**Work to complete:**
Please reproduce every entry below without omitting a single line.

===== Supplied material

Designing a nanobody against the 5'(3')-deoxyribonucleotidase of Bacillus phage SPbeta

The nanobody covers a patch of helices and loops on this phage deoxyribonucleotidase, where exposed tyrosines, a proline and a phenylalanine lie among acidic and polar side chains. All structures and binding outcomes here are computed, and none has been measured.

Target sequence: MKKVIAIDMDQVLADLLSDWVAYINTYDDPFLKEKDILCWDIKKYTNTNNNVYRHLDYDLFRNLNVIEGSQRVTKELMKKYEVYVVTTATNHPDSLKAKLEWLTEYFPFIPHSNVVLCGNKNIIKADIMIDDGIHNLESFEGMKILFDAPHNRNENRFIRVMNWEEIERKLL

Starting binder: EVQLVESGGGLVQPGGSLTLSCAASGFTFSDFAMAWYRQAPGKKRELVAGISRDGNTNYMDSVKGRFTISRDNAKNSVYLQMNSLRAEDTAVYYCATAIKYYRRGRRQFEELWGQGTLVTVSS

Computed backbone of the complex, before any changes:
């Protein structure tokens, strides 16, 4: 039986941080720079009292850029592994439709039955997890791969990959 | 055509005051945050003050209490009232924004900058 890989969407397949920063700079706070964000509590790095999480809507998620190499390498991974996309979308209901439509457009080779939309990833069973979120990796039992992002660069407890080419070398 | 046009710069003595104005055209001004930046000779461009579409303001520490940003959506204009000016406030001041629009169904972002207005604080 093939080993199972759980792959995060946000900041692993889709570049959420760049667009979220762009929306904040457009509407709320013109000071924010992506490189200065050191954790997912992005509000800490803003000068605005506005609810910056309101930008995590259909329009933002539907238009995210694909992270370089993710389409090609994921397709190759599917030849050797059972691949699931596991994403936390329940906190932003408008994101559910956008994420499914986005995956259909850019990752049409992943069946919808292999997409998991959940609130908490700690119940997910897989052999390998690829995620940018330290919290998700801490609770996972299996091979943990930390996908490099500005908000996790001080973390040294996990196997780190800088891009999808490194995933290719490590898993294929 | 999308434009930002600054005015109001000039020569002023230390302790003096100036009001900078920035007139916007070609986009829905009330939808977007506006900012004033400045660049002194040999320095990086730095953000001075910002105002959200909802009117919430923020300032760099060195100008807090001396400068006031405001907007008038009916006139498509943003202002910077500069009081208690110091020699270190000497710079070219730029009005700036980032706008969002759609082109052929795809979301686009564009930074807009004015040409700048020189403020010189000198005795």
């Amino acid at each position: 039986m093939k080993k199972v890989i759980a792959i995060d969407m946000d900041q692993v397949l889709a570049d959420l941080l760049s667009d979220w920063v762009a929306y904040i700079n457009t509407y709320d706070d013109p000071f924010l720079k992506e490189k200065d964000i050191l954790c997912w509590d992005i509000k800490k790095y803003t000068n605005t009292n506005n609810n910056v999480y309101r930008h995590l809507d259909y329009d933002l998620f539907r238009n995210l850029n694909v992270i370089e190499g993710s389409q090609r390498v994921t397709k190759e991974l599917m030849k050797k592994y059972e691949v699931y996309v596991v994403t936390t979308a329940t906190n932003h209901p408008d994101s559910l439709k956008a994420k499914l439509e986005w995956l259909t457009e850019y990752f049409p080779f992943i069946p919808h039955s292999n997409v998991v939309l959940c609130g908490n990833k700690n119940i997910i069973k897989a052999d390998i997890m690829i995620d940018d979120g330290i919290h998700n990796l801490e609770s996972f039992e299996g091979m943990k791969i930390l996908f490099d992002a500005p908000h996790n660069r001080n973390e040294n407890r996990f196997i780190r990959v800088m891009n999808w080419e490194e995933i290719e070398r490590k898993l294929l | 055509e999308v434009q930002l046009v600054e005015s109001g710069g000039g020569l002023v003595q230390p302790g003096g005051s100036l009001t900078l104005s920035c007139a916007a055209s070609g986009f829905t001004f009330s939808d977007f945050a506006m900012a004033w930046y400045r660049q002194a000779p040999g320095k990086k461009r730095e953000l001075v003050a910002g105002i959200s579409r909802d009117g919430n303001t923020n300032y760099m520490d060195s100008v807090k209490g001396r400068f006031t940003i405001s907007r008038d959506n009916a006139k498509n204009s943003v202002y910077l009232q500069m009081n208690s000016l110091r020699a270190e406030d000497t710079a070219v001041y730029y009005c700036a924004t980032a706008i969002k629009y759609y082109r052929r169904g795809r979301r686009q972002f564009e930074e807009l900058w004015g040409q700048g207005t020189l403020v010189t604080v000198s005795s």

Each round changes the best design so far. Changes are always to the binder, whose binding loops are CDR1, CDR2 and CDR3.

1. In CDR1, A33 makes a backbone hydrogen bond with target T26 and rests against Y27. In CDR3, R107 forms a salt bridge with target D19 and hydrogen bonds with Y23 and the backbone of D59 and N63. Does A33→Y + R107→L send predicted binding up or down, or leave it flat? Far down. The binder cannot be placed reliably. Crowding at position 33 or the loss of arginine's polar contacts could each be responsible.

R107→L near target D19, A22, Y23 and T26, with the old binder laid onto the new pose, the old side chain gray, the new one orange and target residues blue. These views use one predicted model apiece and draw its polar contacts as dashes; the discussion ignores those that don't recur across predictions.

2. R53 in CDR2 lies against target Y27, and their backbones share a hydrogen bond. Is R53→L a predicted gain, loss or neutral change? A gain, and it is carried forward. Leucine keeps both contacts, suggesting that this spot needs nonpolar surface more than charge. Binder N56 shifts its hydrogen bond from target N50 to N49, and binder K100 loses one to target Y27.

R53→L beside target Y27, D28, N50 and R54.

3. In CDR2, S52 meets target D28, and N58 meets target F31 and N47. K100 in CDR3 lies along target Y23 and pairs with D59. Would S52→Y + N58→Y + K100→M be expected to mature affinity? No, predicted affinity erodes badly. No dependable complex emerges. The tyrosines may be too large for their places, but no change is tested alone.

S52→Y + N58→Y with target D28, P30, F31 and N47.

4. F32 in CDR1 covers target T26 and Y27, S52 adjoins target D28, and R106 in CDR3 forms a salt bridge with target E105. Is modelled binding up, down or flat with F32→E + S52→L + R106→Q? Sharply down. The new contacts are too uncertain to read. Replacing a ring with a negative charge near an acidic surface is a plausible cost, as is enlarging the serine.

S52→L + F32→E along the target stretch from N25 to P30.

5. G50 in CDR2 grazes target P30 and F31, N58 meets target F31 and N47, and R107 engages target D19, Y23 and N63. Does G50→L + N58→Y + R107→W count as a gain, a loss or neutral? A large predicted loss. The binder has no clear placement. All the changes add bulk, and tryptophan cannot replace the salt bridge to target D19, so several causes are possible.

==========

**Your response:**
Designing a nanobody against the 5'(3')-deoxyribonucleotidase of Bacillus phage SPbeta

The nanobody covers a patch of helices and loops on this phage deoxyribonucleotidase, where exposed tyrosines, a proline and a phenylalanine lie among acidic and polar side chains. All structures and binding outcomes here are computed, and none has been measured.

Target sequence: MKKVIAIDMDQVLADLLSDWVAYINTYDDPFLKEKDILCWDIKKYTNTNNNVYRHLDYDLFRNLNVIEGSQRVTKELMKKYEVYVVTTATNHPDSLKAKLEWLTEYFPFIPHSNVVLCGNKNIIKADIMIDDGIHNLESFEGMKILFDAPHNRNENRFIRVMNWEEIERKLL

Starting binder: EVQLVESGGGLVQPGGSLTLSCAASGFTFSDFAMAWYRQAPGKKRELVAGISRDGNTNYMDSVKGRFTISRDNAKNSVYLQMNSLRAEDTAVYYCATAIKYYRRGRRQFEELWGQGTLVTVSS

Computed backbone of the complex, before any changes:
């Protein structure tokens, strides 16, 4: 039986941080720079009292850029592994439709039955997890791969990959 | 055509005051945050003050209490009232924004900058 890989969407397949920063700079706070964000509590790095999480809507998620190499390498991974996309979308209901439509457009080779939309990833069973979120990796039992992002660069407890080419070398 | 046009710069003595104005055209001004930046000779461009579409303001520490940003959506204009000016406030001041629009169904972002207005604080 093939080993199972759980792959995060946000900041692993889709570049959420760049667009979220762009929306904040457009509407709320013109000071924010992506490189200065050191954790997912992005509000800490803003000068605005506005609810910056309101930008995590259909329009933002539907238009995210694909992270370089993710389409090609994921397709190759599917030849050797059972691949699931596991994403936390329940906190932003408008994101559910956008994420499914986005995956259909850019990752049409992943069946919808292999997409998991959940609130908490700690119940997910897989052999390998690829995620940018330290919290998700801490609770996972299996091979943990930390996908490099500005908000996790001080973390040294996990196997780190800088891009999808490194995933290719490590898993294929 | 999308434009930002600054005015109001000039020569002023230390302790003096100036009001900078920035007139916007070609986009829905009330939808977007506006900012004033400045660049002194040999320095990086730095953000001075910002105002959200909802009117919430923020300032760099060195100008807090001396400068006031405001907007008038009916006139498509943003202002910077500069009081208690110091020699270190000497710079070219730029009005700036980032706008969002759609082109052929795809979301686009564009930074807009004015040409700048020189403020010189000198005795």
């Amino acid at each position: 039986m093939k080993k199972v890989i759980a792959i995060d969407m946000d900041q692993v397949l889709a570049d959420l941080l760049s667009d979220w920063v762009a929306y904040i700079n457009t509407y709320d706070d013109p000071f924010l720079k992506e490189k200065d964000i050191l954790c997912w509590d992005i509000k800490k790095y803003t000068n605005t009292n506005n609810n910056v999480y309101r930008h995590l809507d259909y329009d933002l998620f539907r238009n995210l850029n694909v992270i370089e190499g993710s389409q090609r390498v994921t397709k190759e991974l599917m030849k050797k592994y059972e691949v699931y996309v596991v994403t936390t979308a329940t906190n932003h209901p408008d994101s559910l439709k956008a994420k499914l439509e986005w995956l259909t457009e850019y990752f049409p080779f992943i069946p919808h039955s292999n997409v998991v939309l959940c609130g908490n990833k700690n119940i997910i069973k897989a052999d390998i997890m690829i995620d940018d979120g330290i919290h998700n990796l801490e609770s996972f039992e299996g091979m943990k791969i930390l996908f490099d992002a500005p908000h996790n660069r001080n973390e040294n407890r996990f196997i780190r990959v800088m891009n999808w080419e490194e995933i290719e070398r490590k898993l294929l | 055509e999308v434009q930002l046009v600054e005015s109001g710069g000039g020569l002023v003595q230390p302790g003096g005051s100036l009001t900078l104005s920035c007139a916007a055209s070609g986009f829905t001004f009330s939808d977007f945050a506006m900012a004033w930046y400045r660049q002194a000779p040999g320095k990086k461009r730095e953000l001075v003050a910002g105002i959200s579409r909802d009117g919430n303001t923020n300032y760099m520490d060195s100008v807090k209490g001396r400068f006031t940003i405001s907007r008038d959506n009916a006139k498509n204009s943003v202002y910077l009232q500069m009081n208690s000016l110091r020699a270190e406030d000497t710079a070219v001041y730029y009005c700036a924004t980032a706008i969002k629009y759609y082109r052929r169904g795809r979301r686009q972002f564009e930074e807009l900058w004015g040409q700048g207005t020189l403020v010189t604080v000198s005795s």

Each round changes the best design so far. Changes are always to the binder, whose binding loops are CDR1, CDR2 and CDR3.

1. In CDR1, A33 makes a backbone hydrogen bond with target T26 and rests against Y27. In CDR3, R107 forms a salt bridge with target D19 and hydrogen bonds with Y23 and the backbone of D59 and N63. Does A33→Y + R107→L send predicted binding up or down, or leave it flat? Far down. The binder cannot be placed reliably. Crowding at position 33 or the loss of arginine's polar contacts could each be responsible.

R107→L near target D19, A22, Y23 and T26, with the old binder laid onto the new pose, the old side chain gray, the new one orange and target residues blue. These views use one predicted model apiece and draw its polar contacts as dashes; the discussion ignores those that don't recur across predictions.

2. R53 in CDR2 lies against target Y27, and their backbones share a hydrogen bond. Is R53→L a predicted gain, loss or neutral change? A gain, and it is carried forward. Leucine keeps both contacts, suggesting that this spot needs nonpolar surface more than charge. Binder N56 shifts its hydrogen bond from target N50 to N49, and binder K100 loses one to target Y27.

R53→L beside target Y27, D28, N50 and R54.

3. In CDR2, S52 meets target D28, and N58 meets target F31 and N47. K100 in CDR3 lies along target Y23 and pairs with D59. Would S52→Y + N58→Y + K100→M be expected to mature affinity? No, predicted affinity erodes badly. No dependable complex emerges. The tyrosines may be too large for their places, but no change is tested alone.

S52→Y + N58→Y with target D28, P30, F31 and N47.

4. F32 in CDR1 covers target T26 and Y27, S52 adjoins target D28, and R106 in CDR3 forms a salt bridge with target E105. Is modelled binding up, down or flat with F32→E + S52→L + R106→Q? Sharply down. The new contacts are too uncertain to read. Replacing a ring with a negative charge near an acidic surface is a plausible cost, as is enlarging the serine.

S52→L + F32→E along the target stretch from N25 to P30.

5. G50 in CDR2 grazes target P30 and F31, N58 meets target F31 and N47, and R107 engages target D19, Y23 and N63. Does G50→L + N58→Y + R107→W count as a gain, a loss or neutral? A large predicted loss. The binder has no clear placement. All the changes add bulk, and tryptophan cannot replace the salt bridge to target D19, so several causes are possible.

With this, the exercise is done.